Start of Block

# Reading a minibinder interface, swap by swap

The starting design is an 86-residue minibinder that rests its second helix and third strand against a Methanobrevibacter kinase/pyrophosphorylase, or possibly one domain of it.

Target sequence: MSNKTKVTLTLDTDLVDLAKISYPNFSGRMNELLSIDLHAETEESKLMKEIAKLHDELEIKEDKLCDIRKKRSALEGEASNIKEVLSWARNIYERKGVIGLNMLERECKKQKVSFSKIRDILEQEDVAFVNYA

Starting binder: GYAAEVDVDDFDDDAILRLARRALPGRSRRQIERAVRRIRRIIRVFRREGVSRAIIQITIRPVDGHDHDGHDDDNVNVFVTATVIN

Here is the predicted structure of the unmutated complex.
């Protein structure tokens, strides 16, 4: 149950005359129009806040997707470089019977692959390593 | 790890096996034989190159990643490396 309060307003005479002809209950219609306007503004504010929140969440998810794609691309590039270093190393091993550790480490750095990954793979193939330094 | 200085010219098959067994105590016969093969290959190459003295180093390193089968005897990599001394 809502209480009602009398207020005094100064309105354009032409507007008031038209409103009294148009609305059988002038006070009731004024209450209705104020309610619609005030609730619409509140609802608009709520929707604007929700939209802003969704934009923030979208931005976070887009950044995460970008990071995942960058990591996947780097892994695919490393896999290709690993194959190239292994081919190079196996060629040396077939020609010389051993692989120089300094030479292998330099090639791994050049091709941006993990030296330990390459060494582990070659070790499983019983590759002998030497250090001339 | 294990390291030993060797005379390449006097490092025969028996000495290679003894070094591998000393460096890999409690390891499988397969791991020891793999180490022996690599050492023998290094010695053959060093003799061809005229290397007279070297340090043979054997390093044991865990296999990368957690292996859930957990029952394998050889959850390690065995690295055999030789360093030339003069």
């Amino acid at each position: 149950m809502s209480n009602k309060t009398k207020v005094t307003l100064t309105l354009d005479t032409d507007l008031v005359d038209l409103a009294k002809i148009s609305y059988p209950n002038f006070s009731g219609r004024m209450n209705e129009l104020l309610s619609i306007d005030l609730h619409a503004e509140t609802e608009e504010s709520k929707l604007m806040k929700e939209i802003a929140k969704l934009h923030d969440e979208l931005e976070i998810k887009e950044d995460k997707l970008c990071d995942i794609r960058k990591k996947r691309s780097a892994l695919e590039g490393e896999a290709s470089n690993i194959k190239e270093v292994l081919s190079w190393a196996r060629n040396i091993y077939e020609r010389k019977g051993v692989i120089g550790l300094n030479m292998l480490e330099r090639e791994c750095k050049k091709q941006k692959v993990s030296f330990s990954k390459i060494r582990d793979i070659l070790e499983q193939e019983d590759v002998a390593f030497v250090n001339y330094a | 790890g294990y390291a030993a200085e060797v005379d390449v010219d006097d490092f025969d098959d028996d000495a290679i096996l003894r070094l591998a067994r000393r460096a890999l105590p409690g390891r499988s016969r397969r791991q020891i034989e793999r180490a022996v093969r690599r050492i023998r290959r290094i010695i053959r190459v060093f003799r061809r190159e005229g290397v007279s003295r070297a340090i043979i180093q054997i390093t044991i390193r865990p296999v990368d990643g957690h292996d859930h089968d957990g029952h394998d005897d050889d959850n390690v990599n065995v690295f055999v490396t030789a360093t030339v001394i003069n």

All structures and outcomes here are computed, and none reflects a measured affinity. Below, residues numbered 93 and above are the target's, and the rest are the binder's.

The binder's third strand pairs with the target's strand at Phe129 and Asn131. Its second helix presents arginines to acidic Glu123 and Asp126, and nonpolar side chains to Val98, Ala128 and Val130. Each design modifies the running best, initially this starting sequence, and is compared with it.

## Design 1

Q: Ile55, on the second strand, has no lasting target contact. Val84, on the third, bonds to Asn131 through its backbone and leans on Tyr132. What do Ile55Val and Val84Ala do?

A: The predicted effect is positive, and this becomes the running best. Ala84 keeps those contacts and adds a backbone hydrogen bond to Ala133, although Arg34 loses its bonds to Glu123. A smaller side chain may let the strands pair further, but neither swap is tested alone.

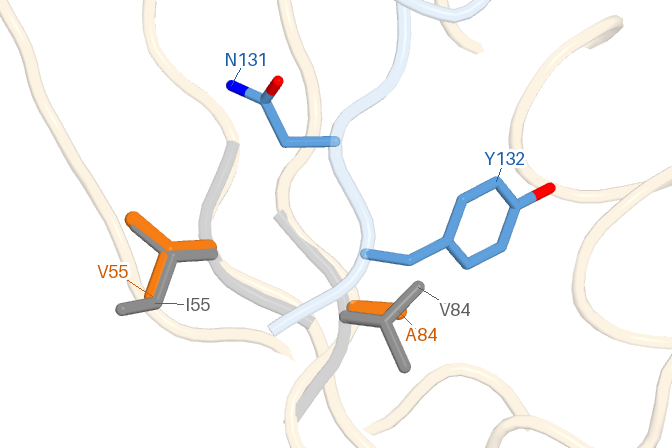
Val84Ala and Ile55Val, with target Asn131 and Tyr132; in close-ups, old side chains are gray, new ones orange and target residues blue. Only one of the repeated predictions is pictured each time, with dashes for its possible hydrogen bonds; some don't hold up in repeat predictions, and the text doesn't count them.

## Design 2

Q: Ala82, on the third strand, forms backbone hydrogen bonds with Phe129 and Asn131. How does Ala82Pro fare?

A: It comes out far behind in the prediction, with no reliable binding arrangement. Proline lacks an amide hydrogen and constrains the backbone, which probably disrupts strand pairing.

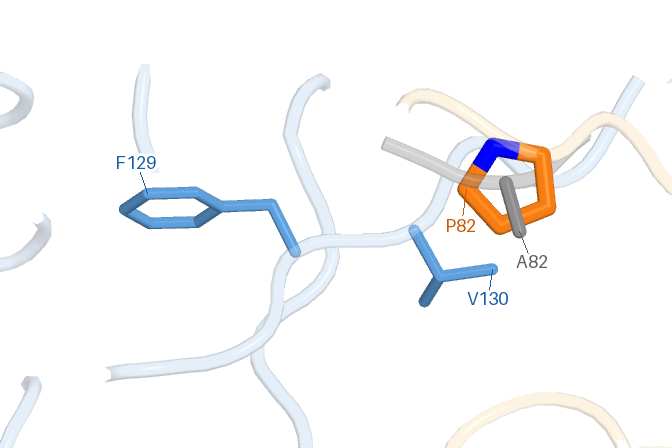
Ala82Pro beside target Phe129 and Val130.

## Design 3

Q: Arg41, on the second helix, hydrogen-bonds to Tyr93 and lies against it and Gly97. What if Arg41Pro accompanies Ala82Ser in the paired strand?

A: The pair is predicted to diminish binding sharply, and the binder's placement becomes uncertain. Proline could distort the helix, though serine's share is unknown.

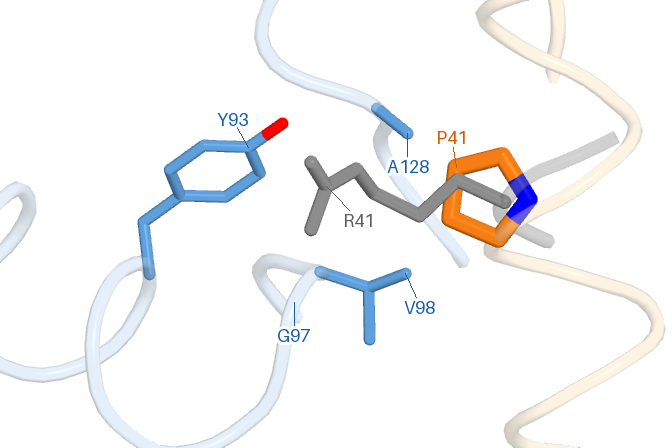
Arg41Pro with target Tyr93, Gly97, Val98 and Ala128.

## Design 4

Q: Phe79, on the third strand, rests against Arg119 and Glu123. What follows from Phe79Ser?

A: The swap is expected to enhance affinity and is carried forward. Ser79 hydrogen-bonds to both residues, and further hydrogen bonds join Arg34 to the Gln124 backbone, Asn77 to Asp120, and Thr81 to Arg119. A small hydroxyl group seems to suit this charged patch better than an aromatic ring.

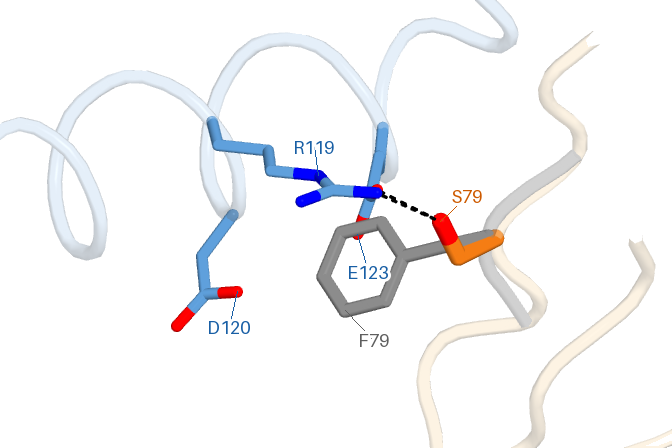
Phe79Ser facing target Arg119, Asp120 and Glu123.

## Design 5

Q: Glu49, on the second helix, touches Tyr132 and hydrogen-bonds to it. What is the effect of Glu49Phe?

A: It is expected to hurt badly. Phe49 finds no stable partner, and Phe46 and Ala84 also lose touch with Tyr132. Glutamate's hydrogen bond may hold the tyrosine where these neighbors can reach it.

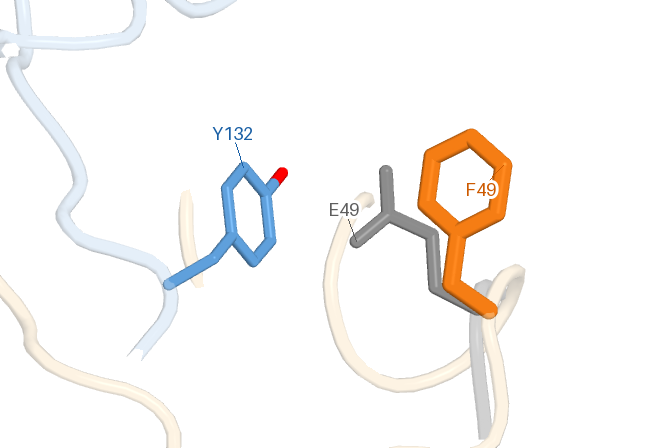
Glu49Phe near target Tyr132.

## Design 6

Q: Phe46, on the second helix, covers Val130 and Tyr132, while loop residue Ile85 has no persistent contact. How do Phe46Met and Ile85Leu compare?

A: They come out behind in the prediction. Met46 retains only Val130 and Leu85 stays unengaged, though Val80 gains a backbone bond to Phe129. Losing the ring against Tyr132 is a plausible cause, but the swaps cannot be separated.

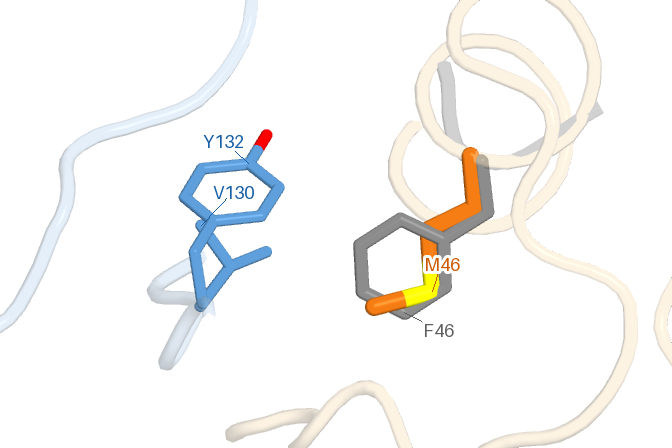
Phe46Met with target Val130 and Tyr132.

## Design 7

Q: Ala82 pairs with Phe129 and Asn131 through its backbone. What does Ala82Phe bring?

End of Block

== Task item ==
Some lines of the data above may hold the word "running"; state how many do, and give only that number.

== Exercise output ==
2